*** Opening RECORDS SHOWN ***
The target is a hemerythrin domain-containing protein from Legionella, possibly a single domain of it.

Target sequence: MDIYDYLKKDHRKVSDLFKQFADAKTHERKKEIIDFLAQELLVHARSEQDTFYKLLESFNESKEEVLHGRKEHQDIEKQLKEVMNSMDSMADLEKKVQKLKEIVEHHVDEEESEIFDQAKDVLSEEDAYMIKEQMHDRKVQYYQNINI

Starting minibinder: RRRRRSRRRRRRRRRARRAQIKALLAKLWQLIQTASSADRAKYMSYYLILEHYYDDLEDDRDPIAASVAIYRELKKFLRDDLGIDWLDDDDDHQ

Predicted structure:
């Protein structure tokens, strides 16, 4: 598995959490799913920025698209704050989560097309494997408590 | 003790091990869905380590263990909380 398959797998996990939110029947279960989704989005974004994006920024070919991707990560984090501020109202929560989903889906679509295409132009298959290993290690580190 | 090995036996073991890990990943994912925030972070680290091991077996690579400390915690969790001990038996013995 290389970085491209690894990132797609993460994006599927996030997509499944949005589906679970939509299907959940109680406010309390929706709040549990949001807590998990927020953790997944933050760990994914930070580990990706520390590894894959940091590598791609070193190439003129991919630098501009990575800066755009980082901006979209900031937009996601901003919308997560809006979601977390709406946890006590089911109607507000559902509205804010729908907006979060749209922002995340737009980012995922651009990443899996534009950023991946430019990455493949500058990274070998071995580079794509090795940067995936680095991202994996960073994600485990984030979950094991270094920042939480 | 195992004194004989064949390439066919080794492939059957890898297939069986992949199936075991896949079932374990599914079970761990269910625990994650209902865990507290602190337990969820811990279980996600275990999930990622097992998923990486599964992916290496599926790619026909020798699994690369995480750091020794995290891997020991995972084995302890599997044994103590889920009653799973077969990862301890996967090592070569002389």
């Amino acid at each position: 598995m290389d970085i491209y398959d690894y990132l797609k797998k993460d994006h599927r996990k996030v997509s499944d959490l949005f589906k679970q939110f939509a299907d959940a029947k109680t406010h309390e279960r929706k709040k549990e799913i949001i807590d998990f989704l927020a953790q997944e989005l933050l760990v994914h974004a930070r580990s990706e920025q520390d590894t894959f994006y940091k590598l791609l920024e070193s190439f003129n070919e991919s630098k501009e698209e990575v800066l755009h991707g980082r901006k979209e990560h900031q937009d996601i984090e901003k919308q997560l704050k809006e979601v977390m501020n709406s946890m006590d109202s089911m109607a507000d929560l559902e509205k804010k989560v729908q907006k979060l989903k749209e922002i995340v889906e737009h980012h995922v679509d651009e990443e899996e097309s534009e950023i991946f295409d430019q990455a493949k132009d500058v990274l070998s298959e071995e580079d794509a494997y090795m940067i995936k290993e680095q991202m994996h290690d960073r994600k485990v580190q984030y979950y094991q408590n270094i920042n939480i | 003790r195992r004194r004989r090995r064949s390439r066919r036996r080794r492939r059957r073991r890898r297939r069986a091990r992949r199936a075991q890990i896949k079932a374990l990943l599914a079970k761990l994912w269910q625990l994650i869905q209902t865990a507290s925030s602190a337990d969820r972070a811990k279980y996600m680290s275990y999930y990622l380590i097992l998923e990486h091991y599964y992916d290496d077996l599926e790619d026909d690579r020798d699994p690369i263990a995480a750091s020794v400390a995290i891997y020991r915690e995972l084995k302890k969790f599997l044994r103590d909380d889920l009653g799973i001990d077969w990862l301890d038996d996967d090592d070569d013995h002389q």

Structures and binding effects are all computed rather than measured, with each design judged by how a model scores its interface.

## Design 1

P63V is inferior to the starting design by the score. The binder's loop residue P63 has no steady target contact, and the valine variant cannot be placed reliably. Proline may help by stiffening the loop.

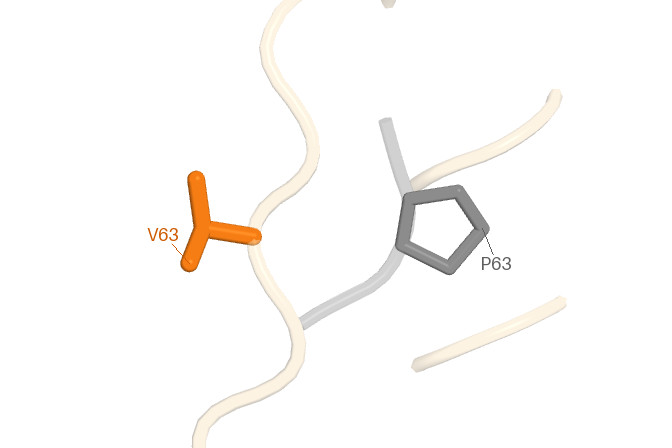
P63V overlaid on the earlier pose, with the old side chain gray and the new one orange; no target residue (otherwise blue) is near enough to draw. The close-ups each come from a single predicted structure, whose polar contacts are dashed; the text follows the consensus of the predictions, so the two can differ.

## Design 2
*** Closing RECORDS SHOWN ***
→ **WORK INSTRUCTION**: Every line above from the line with "Structures and binding" to the line with "## Design 1" is wanted, ends included; write them out exactly and add no other line.

→ **RESULT FOR THIS TASK**:
Structures and binding effects are all computed rather than measured, with each design judged by how a model scores its interface.

## Design 1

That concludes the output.